1. Trading must first be an enjoyable pursuit that you joyfully place effort toward. In general, regarding anything, if you have an enthusiasm and fascination for the subject, topic, pursuit, or ambition, you are more likely to develop a positive work ethic and continually strive to improve at and reap the rewards from the activity.

2. The importance of a stick-to-it mentality. The steep learning curve in trading can be a very difficult mental hurdle to overcome. The initial frame of losing that accompanies almost all traders can be very psychologically damaging and permanently turn oneself off to pursuing trading any further altogether. Trading is tough and can be very frustrating at times. But without having patience, diligence, and and stick-to-it-iveness, it is impossible to ever reach whatever goals you sought out of the pursuit.

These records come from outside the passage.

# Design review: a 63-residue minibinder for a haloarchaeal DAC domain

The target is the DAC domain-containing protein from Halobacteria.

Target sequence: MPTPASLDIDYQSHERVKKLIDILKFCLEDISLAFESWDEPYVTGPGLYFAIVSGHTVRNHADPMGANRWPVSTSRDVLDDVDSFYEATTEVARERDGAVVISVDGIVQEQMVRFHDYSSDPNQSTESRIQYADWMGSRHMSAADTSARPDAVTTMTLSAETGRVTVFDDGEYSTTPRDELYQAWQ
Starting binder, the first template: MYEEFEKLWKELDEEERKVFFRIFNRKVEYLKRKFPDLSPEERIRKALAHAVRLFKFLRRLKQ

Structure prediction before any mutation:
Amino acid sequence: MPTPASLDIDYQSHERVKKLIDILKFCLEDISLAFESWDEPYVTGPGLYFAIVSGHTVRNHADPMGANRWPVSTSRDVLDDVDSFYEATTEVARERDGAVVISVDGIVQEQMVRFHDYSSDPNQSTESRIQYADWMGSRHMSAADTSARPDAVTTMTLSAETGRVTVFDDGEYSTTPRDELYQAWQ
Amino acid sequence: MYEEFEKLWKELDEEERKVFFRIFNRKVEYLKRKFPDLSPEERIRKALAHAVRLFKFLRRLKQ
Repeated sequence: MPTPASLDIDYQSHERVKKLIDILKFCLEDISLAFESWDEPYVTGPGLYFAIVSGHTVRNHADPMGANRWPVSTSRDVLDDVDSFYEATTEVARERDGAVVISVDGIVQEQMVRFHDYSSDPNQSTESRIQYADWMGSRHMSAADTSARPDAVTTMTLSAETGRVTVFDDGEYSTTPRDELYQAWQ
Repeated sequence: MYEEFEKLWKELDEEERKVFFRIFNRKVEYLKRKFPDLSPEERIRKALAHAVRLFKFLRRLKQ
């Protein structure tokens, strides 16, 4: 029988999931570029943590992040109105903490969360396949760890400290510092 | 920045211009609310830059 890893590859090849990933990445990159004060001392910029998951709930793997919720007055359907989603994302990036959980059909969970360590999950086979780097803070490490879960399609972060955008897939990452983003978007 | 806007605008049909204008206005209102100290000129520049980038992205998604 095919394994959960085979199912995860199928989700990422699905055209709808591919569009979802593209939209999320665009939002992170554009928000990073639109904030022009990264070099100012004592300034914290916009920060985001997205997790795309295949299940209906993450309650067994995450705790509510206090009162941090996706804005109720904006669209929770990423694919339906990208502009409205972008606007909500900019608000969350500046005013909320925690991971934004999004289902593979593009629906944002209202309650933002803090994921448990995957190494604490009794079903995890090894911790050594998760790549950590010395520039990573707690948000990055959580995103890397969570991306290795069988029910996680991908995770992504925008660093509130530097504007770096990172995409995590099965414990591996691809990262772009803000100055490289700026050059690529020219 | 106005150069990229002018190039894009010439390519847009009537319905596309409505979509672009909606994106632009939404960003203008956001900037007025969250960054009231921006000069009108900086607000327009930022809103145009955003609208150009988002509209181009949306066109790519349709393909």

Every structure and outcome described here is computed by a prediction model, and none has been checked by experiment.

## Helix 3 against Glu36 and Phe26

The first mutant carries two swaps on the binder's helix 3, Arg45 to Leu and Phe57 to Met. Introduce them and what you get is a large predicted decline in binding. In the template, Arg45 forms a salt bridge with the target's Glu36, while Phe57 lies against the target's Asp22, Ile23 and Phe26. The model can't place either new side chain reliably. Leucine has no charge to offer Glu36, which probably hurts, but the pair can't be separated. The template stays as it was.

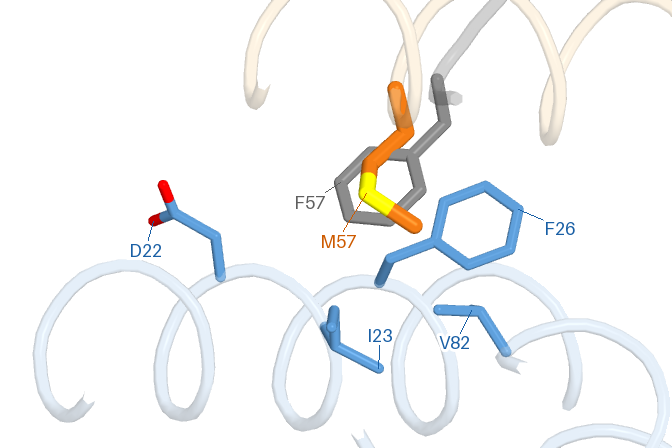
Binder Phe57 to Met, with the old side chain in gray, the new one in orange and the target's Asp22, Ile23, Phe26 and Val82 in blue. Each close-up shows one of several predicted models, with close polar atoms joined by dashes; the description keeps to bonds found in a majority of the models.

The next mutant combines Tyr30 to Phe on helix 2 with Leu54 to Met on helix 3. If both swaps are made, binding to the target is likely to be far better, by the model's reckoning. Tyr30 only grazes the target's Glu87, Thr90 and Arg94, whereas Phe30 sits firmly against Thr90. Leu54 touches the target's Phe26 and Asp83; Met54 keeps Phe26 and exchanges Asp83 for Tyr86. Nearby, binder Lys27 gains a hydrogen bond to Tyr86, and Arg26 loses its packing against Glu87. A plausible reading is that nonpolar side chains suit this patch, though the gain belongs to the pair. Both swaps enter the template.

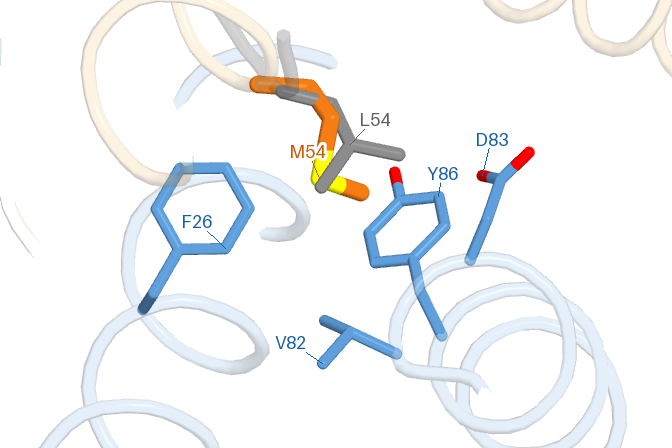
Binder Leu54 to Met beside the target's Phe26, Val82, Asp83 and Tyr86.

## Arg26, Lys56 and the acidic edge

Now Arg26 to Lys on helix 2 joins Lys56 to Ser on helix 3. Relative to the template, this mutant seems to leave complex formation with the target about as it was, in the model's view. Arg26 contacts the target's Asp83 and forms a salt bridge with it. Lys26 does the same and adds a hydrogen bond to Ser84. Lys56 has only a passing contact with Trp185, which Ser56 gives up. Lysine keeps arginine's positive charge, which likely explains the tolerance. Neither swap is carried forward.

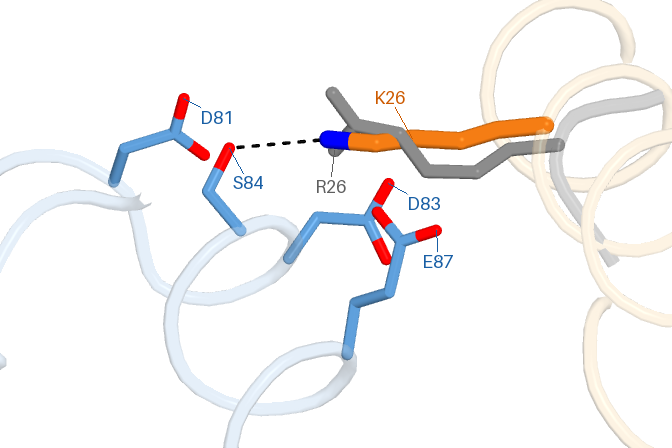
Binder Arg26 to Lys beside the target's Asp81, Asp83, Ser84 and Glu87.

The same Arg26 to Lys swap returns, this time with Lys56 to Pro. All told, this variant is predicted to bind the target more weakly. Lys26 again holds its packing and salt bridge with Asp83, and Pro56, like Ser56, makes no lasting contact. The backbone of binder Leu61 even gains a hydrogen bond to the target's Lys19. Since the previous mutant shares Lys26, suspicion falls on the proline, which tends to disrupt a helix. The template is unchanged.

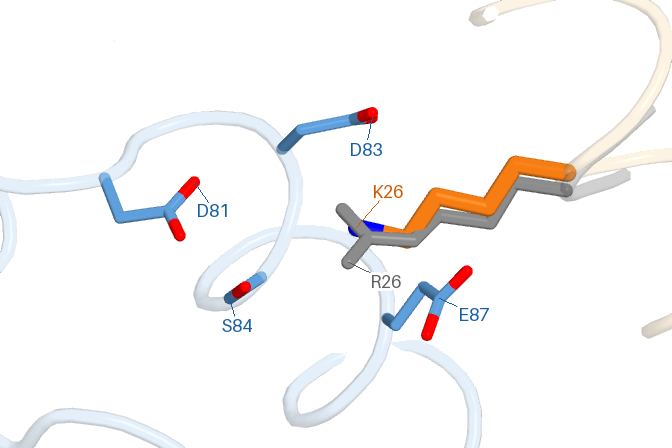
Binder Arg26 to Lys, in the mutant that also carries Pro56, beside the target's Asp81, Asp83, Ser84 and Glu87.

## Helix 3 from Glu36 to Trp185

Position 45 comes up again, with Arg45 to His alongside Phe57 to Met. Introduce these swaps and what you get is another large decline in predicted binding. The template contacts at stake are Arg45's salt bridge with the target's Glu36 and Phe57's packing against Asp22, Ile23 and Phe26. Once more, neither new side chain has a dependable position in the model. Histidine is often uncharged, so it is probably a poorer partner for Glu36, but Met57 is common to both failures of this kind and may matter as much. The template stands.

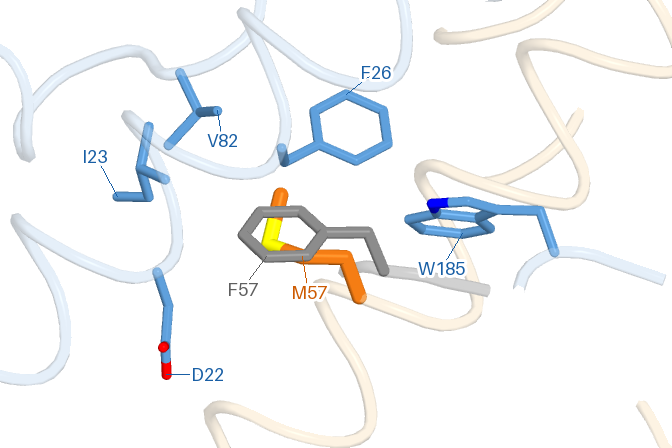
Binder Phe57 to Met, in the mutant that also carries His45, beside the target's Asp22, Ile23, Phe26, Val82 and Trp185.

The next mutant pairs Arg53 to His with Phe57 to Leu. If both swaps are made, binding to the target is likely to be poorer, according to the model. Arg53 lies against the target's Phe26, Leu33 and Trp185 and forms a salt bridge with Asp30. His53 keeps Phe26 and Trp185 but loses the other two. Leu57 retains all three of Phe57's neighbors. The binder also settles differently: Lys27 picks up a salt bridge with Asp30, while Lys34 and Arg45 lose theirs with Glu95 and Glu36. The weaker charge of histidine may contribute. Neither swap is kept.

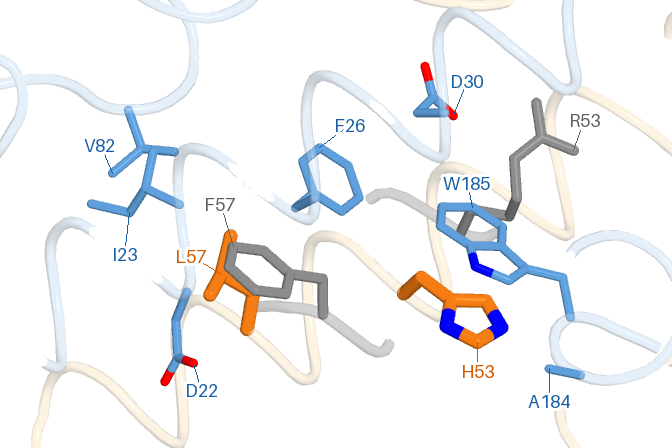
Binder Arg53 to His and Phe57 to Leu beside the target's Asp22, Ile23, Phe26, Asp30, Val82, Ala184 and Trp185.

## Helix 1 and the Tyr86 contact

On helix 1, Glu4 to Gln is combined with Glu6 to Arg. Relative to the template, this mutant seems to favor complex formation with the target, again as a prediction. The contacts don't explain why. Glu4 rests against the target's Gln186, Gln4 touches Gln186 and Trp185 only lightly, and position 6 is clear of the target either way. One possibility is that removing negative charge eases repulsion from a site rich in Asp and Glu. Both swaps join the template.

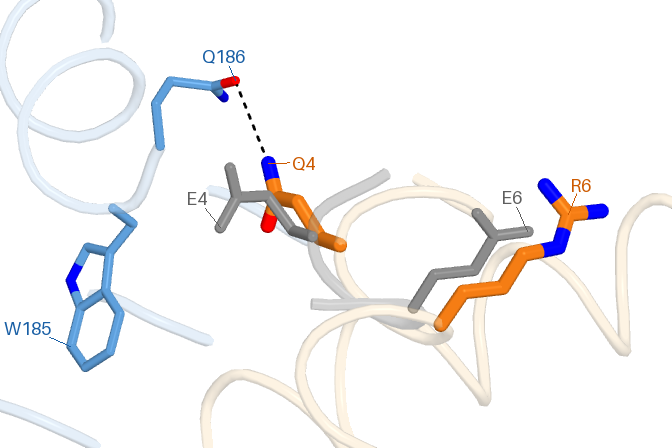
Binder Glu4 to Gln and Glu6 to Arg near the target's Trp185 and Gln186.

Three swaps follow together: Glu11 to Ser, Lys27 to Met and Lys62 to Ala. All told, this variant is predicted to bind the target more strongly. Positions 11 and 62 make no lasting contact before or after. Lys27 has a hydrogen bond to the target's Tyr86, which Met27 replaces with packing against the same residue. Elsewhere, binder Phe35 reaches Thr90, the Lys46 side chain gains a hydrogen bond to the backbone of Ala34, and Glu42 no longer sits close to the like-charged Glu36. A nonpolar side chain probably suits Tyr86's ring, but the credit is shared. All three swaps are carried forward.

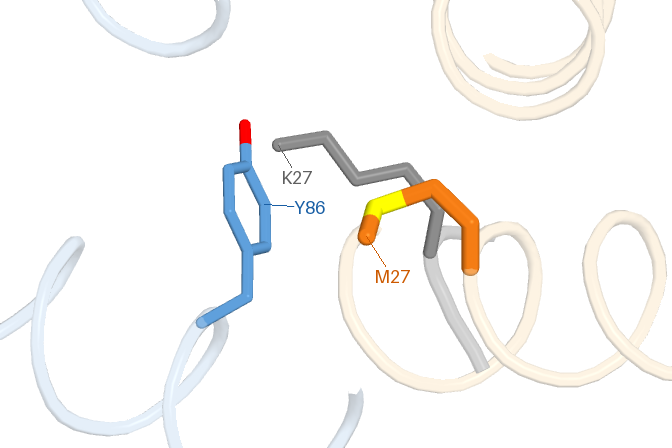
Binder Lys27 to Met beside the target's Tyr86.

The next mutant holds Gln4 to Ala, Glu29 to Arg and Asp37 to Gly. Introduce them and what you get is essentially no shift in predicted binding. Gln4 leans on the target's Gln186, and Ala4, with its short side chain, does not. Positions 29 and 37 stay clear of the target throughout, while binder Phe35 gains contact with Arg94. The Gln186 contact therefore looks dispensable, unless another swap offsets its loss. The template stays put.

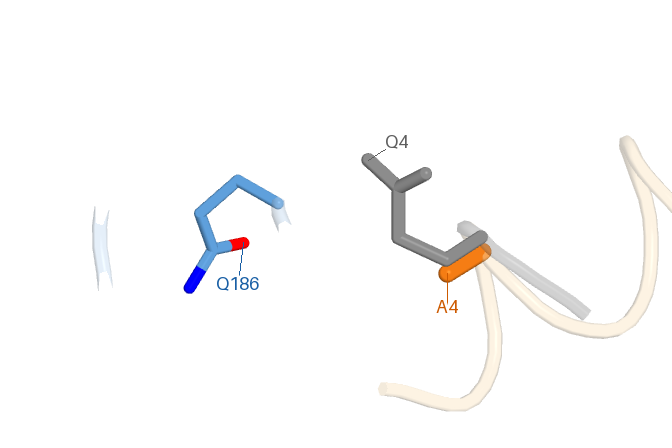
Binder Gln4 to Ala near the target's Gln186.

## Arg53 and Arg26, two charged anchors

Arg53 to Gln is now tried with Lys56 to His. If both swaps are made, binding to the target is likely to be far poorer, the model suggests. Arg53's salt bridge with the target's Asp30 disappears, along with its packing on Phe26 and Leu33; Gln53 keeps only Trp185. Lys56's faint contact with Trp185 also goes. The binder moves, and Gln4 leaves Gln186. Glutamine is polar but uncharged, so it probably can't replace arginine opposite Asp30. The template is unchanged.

3. Understand that if you are not initially successful or have yet to be successful at achieving your trading goals, that almost all who have traded well in the profession were once in the exact same waters. Really the only traders I’ve heard of who didn’t have initial negative results were equities traders who started their careers in the midst of an uptrending bull market. For binary traders, where you’re making predictions about the price movement in various forms, it’s difficult – if not impractical – to have that initial success that helps to buoy your individual confidence.

4. Focus on trading one asset at a time. Skipping around from asset to asset, tinkering with timeframes, strategies, systems, indicators, is not a great formula for success. You tend to learn about the general “behavior” of an asset from spending a lot of time observing and trading it over a sustained period.

5. You need to find out what kind of preferences you have as a trader first before expecting any type of long-term success. Everyone’s brain processes information differently, and the notion that everyone has a “trading personality” is a very genuine point. This not only encompasses strategy, what assets to trade, how to trade them (e.g., binary options, forex trading, vanilla options) and when to trade them (such as volatility preferences), but money management/risk tolerance as well.

6. The person who is most consistent profit-wise will be the one who is most consistent in applying his strategy, money management, and have an overall consistent mindset to a particular form of trading. The assets available to trade are as vast as the instruments available to trade them. But a trader who is an expert at applying an iron condor vanilla options strategy will not necessarily be an effective trader toward equities or binary options.

You almost need to specialize to an extent – how you trade, what assets you trade, the time you trade, the charting timeframe, your position size, all associated variables. Even having the ability to successfully trade the EUR/USD doesn’t necessarily mean one is going to be as effective trading crude oil. It really is yet another profession predicated on specialty in many, many respects. It is hard to trade well over time by continually skipping around assets, timeframes, trading strategies, and money management plans. This all comes back to the reality that you need to find what works for you personally.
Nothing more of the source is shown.